Hardiknas: DPR Perlu Cuci Otak

Hardiknas: DPR Perlu Cuci Otak
Polemik rencana pembangunan Gedung Baru DPR sungguh fenomenal. Hingga kini kasus ini menjadi perdebatan panjang. Aktivitas DPR agaknya terkuras, hanya soal ngotot pembangunan gedung. Dana yang dibutuhkan tak sedikit. Butuh 1,138 T untuk membangun gedung beserta fasilitas di dalamnya. Tiap kepala dianggarkan kurang lebih 800 juta untuk tiap ruangannya. Padahal angka ini terlalu “lebay”. Pembangunan untuk per kepala seharusnya mampu maksimal 400 juta oleh salah seorang arsitek sekaligus penelfon salah satu acara di stasiun televisi swasta beberapa minggu lalu. Sungguh ironis, agaknya perlu cuci otak buat aggota dewan kita.
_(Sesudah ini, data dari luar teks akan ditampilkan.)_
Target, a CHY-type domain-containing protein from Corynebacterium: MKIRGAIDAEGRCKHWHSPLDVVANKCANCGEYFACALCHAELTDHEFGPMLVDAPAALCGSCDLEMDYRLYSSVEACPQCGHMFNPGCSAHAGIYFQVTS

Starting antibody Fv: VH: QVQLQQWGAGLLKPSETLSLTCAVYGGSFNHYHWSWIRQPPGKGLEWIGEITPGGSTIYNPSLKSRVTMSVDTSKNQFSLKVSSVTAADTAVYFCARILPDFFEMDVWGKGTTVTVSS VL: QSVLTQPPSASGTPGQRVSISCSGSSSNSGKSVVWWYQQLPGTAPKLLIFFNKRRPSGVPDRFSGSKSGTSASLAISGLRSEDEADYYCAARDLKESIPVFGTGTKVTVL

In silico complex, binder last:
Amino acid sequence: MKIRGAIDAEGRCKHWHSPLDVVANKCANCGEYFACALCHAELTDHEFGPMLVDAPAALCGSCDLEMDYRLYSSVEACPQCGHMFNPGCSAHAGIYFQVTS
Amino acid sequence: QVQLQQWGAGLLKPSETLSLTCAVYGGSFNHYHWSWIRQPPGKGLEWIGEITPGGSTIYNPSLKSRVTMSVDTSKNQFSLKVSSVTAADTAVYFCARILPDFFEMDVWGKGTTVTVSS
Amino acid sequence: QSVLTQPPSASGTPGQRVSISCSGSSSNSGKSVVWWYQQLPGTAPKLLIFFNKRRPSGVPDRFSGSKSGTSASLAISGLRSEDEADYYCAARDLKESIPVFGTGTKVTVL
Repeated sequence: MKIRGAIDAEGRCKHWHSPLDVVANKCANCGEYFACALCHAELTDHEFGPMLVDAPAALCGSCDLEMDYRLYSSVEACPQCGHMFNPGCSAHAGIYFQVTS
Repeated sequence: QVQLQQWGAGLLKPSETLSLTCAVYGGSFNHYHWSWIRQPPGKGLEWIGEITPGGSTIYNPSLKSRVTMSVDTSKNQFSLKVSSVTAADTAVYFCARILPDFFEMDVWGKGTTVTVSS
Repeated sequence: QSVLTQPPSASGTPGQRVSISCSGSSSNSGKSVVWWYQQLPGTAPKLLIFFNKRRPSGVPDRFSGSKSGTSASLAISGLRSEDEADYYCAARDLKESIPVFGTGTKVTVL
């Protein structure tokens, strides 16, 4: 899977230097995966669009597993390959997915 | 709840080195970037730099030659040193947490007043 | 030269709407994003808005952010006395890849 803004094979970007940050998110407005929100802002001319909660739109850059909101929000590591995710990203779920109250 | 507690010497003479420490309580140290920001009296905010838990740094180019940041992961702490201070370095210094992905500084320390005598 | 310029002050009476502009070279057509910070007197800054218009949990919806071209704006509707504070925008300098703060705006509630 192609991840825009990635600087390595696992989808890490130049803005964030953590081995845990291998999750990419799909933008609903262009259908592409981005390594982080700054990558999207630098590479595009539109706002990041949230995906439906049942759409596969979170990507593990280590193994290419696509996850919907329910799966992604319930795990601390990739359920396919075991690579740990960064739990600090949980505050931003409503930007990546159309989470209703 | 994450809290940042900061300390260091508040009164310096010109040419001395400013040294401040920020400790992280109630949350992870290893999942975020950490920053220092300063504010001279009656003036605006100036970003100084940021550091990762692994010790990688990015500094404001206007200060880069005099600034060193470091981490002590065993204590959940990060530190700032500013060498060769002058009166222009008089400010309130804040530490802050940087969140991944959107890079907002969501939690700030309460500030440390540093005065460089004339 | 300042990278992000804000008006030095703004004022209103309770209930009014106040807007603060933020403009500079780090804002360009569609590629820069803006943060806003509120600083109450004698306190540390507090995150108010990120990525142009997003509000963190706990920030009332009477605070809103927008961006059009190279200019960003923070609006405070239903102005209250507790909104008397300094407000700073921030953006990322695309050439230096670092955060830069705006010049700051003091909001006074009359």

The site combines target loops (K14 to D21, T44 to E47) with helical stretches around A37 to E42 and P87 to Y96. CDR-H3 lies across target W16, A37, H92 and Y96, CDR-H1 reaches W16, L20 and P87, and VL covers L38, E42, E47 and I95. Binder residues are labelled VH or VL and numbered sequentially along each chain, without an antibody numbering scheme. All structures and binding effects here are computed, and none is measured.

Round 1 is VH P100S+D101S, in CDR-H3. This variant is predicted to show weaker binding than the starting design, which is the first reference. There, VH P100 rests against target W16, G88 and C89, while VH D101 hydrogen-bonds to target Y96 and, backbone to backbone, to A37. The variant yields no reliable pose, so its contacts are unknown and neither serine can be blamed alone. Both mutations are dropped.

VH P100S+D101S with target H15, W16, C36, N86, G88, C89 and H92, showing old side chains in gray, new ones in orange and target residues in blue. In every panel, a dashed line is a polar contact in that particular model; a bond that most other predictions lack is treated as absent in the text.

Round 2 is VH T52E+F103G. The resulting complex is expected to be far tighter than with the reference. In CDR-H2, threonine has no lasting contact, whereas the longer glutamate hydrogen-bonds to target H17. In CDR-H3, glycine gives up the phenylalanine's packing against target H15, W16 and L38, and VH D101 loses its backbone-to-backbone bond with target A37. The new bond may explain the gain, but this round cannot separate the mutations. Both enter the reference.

Momentum 2 Mei atau Hari Pendidikan Nasional merupakan bentuk refleksi pendidikan Indonesia. Saatnya pendidikan Indonesia mulai berbenah. Segera menutup kekurangan yang belum terselesaikan. Masih banyak masalah-masalah seputar pendidikan Indonesia. Program pendidikan berkelanjutan butuh dukungan penuh dari pihak pemerintah. Pemerintah sudah mengupayakan berbagai macam penyelesaian termasuk salah satunya dengan peningkatan anggaran pendidikan di tahun 2011 menjadi 20,2% dari total anggaran. Namun beberapa belum optimal sehingga perlu kekuatan lain untuk menggebrak kualitas sektor pendidikan. Di sinilah peran wakil rakyat dipertanyakan.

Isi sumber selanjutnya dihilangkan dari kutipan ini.